Çoğu zaman atanmışlar “Tekkeyi bekleyen çorbayı içer, bunlar nasıl olsa bir gün gider burası yine bize kalır” mantığıyla hareket ederler .
Bizde de politikacıların çoğu, özellikle de belli bir oy çokluğuyla iktidar olmamış hükümetler her zaman bürokrasiden şikâyetçi oldular .
***
“Ne yapsak yargıdan dönüyor” diyen başbakanlar da çıktı, “MİT benden darbeyi gizledi” diyenler de…
Ne de olsa, bazı seçilmişlerin bir sabah uyandığında, düne kadar emrinde olanların gelip kendisini hapse tıktığı hatta idam ettiği bir ülkeden söz ediyoruz.
Bu nedenle Başbakan’ın, “Seçilmişleri atanmışlara kul etmem” demesini anlamak zor değil.
Ama sorun yalnızca atanmışlarda değil Türkiye’de.
Seçilmişler de atanmışlar da sonuçta yurttaşlara hizmet için o makamlarda oturuyorlar.
Ama ne atanmışların, ne seçilmişlerin ne yapıp ettiğini yurttaşlar sorgulayamıyor.

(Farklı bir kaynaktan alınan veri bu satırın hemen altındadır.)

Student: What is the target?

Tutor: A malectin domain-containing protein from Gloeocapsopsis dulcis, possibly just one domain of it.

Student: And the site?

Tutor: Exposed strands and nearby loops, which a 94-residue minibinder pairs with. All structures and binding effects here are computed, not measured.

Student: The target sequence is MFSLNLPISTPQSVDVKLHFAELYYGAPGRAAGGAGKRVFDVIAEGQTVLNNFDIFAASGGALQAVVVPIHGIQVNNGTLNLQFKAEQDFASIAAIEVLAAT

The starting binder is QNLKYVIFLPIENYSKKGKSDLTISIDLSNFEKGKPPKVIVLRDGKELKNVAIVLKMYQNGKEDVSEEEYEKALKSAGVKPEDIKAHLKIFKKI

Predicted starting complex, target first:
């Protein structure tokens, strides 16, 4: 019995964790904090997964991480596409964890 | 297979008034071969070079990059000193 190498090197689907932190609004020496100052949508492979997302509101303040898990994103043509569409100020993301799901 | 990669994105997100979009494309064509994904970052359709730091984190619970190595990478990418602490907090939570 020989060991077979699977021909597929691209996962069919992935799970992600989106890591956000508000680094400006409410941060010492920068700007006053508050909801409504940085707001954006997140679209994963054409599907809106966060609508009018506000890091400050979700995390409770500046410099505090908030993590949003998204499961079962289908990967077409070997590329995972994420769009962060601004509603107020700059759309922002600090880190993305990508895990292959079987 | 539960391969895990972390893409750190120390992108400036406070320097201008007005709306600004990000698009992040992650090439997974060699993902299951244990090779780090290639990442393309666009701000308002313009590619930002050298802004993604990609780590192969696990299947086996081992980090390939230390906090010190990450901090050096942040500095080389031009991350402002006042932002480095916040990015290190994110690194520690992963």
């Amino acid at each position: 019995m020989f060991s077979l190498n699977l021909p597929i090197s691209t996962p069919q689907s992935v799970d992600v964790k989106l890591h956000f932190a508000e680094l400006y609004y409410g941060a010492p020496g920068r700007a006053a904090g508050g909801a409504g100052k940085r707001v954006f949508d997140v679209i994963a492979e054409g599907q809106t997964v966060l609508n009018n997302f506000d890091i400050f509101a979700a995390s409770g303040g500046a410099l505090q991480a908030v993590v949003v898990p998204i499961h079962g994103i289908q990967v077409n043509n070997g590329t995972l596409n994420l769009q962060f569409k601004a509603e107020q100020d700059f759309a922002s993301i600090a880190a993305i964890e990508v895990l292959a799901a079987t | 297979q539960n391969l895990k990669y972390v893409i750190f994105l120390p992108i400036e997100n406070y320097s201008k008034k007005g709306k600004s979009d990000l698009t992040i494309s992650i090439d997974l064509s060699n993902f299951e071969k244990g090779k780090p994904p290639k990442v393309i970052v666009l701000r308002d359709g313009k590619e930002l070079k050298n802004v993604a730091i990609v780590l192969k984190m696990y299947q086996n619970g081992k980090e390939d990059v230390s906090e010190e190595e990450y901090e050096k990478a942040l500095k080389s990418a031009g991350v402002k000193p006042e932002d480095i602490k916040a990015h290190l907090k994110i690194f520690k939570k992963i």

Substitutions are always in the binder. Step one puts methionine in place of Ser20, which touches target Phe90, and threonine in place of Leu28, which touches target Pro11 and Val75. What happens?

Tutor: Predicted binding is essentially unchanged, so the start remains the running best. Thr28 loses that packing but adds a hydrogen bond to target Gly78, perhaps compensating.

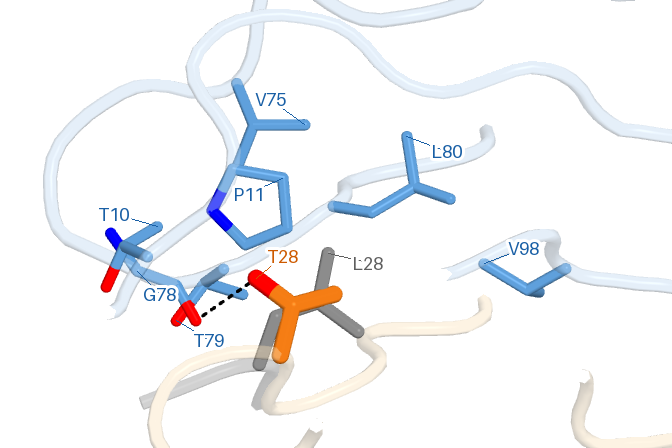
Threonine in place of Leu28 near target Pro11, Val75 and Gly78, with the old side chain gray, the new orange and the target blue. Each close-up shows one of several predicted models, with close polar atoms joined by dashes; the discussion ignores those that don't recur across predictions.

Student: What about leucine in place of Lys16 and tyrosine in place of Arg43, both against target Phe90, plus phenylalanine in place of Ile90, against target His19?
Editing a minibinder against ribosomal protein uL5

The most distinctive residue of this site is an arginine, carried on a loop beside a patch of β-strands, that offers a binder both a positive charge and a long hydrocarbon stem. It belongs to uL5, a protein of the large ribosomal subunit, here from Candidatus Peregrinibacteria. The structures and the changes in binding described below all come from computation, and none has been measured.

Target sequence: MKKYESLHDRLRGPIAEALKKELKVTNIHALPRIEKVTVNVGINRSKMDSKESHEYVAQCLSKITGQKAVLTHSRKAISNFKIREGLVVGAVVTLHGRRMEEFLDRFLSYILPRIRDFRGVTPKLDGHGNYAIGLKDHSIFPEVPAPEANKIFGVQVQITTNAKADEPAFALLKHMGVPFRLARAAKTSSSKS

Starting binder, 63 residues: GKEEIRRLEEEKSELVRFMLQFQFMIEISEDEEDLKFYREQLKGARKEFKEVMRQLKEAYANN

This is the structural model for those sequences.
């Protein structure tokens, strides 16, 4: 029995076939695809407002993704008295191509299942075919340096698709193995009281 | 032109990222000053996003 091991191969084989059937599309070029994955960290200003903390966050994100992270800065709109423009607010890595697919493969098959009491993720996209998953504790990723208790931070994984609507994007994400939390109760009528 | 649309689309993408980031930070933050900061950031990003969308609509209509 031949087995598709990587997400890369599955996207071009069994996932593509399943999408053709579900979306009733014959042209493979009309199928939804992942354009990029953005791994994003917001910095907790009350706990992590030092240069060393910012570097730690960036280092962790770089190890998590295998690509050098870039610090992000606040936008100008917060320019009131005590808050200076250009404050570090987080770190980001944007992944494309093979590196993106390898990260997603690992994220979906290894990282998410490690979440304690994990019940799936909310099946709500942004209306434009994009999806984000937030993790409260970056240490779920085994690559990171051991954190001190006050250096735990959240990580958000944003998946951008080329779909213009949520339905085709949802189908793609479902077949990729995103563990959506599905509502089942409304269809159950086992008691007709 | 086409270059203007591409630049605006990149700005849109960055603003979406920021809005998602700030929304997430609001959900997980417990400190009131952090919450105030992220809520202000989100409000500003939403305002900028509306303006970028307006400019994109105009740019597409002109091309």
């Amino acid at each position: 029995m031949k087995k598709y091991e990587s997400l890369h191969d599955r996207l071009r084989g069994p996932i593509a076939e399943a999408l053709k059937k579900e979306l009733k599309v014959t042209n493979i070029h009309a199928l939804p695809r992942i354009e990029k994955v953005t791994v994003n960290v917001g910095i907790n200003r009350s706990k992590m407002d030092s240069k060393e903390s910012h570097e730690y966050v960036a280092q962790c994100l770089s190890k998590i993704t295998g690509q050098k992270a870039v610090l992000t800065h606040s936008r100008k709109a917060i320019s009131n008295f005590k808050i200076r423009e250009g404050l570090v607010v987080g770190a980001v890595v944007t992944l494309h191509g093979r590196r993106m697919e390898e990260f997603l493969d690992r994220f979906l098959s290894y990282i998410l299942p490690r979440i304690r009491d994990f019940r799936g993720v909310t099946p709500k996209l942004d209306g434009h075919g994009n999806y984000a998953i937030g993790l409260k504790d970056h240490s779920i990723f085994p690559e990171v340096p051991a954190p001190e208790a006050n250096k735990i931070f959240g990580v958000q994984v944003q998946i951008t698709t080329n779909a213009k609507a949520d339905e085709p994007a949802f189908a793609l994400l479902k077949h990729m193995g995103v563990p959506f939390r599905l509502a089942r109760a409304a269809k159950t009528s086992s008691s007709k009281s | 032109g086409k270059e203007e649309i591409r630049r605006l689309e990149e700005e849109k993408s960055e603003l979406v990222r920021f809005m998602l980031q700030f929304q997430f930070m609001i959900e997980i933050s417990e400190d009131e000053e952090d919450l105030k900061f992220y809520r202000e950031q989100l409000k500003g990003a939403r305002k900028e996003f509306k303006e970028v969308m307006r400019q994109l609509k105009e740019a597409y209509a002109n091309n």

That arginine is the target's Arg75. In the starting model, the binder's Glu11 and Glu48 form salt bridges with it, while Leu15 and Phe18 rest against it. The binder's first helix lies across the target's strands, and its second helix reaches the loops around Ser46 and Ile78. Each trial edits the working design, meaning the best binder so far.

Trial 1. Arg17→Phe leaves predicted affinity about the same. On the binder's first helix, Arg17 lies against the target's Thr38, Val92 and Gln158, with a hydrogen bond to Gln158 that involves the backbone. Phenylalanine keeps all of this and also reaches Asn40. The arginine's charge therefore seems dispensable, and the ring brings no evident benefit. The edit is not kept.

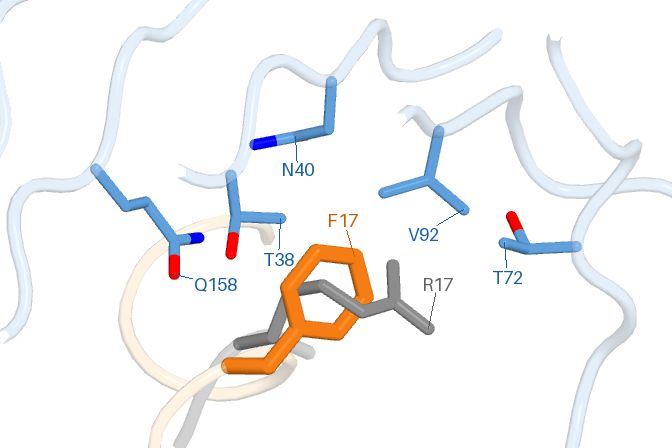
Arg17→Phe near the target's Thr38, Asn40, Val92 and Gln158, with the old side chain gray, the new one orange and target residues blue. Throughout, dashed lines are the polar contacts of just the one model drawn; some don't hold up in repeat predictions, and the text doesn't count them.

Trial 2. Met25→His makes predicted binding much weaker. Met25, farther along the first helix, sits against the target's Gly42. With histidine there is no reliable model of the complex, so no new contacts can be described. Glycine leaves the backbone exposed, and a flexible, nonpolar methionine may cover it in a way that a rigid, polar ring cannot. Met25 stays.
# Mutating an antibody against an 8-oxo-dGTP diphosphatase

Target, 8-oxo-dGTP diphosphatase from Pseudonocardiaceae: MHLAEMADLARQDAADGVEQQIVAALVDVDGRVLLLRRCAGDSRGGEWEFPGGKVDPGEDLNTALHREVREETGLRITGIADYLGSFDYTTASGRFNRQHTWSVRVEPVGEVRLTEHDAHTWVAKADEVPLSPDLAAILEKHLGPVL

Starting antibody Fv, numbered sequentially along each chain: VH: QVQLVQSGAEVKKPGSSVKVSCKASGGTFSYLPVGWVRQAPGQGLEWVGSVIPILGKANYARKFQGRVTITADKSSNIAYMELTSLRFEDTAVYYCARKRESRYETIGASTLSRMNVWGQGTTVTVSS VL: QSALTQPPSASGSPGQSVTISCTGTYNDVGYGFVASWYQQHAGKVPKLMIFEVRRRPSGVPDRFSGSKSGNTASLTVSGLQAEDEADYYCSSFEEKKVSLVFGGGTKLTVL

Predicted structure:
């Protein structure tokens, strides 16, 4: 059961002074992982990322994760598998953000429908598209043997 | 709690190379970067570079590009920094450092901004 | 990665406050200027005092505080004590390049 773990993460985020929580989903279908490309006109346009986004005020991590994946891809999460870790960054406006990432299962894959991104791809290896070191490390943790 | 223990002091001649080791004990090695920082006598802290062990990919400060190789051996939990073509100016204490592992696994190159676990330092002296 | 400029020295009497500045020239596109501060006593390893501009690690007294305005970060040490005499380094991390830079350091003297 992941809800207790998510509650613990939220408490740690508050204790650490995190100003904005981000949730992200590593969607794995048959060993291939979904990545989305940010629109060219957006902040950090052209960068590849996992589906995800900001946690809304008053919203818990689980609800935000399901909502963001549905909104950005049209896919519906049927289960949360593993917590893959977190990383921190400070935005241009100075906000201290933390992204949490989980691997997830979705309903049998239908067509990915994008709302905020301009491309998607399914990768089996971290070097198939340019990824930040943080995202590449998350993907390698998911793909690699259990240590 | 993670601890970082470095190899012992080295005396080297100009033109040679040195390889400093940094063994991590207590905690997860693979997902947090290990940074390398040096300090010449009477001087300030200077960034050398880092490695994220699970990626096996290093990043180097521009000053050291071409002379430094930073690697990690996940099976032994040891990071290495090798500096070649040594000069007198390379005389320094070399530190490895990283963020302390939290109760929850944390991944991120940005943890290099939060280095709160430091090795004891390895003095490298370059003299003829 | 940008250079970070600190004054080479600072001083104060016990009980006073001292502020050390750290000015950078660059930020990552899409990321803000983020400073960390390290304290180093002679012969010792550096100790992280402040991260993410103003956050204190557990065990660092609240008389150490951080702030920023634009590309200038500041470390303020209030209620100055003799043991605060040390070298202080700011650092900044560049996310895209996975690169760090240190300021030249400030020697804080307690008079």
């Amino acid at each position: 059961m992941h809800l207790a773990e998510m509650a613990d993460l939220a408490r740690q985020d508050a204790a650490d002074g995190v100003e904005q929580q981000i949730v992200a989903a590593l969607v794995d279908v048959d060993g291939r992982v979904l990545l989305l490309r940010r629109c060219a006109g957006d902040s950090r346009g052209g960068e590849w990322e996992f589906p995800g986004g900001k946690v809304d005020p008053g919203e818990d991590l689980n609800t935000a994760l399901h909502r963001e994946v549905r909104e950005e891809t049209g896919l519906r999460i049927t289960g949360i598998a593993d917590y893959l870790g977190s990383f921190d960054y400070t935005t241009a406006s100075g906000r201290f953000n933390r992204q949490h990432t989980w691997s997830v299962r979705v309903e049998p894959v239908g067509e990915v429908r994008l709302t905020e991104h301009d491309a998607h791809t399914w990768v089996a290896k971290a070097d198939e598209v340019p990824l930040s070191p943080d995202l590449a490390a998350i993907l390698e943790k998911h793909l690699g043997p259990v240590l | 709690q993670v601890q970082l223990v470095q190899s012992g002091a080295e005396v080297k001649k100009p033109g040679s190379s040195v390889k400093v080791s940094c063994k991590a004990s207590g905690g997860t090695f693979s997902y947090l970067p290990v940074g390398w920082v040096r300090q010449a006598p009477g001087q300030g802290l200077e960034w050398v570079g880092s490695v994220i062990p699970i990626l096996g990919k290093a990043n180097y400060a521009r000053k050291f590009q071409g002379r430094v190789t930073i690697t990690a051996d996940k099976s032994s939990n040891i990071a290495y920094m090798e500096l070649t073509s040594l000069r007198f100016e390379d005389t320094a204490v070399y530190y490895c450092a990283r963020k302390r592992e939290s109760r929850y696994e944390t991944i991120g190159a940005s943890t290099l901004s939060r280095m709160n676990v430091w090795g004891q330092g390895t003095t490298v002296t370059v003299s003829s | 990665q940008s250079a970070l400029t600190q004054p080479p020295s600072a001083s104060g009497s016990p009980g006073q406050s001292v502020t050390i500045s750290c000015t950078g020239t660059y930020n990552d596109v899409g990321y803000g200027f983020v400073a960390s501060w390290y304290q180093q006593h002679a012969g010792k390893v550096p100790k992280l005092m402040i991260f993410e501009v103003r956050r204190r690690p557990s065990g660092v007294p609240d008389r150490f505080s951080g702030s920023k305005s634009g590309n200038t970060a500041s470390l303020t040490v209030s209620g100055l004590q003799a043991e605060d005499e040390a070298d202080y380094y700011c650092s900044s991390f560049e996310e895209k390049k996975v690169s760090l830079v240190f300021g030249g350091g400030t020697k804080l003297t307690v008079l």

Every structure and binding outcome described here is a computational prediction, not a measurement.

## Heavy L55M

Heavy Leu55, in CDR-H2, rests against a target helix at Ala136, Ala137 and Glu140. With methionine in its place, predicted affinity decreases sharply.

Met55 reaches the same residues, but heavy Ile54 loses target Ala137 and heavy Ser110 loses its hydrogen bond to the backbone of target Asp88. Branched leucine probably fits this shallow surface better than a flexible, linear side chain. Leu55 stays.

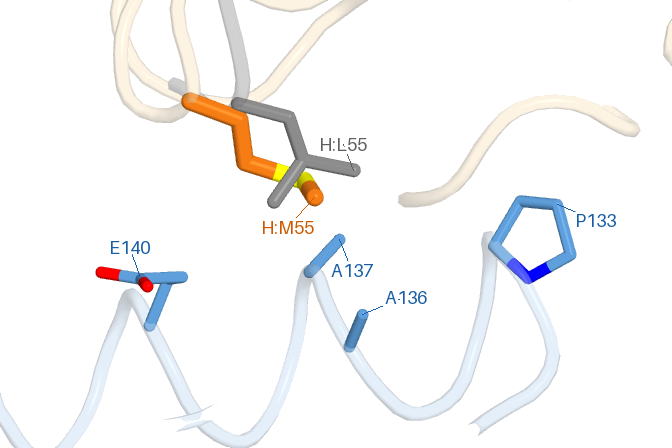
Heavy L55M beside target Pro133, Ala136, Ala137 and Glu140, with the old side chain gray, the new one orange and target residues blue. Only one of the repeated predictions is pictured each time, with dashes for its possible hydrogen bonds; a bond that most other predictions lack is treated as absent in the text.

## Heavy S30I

Seçilmişler de atanmışlar da bizde ayrıcalıklı sınıf çünkü.
***
Atanmışlara zaten bir şey soramıyorsunuz, sorsanız cevap alamıyorsunuz. Ya onları koruyan bir kalkana çarpıyorsunuz ya onları sınırlayan yasaları bahane ediyorlar ya da daha yüksek makamlardan izin çıkması gerekiyor bir hesap vermeleri için.
Seçilmişlere bir şey sorduğunuz zaman onlar da kızıyor. Her soruya, kendilerine karşı bir komplo, muhaliflerin oyunu gibi bakıyorlar.
Güçler ayrılığı ilkesi, yurttaşların kendi seçtiklerine karşı da haklarını korumaya, en azından seçilmişleri denetlemeye yarar.
Çünkü kim olursa olsun seçilenleri tüm toplum seçmemiştir ve tüm toplumun geleceği adına karar verebilenleri, seçmenin denetleme imkânı ortadan kalkarsa büyük bir tehlike doğar.
O zaman seçilenler ya da atananlar değil yurttaşlar kul olur.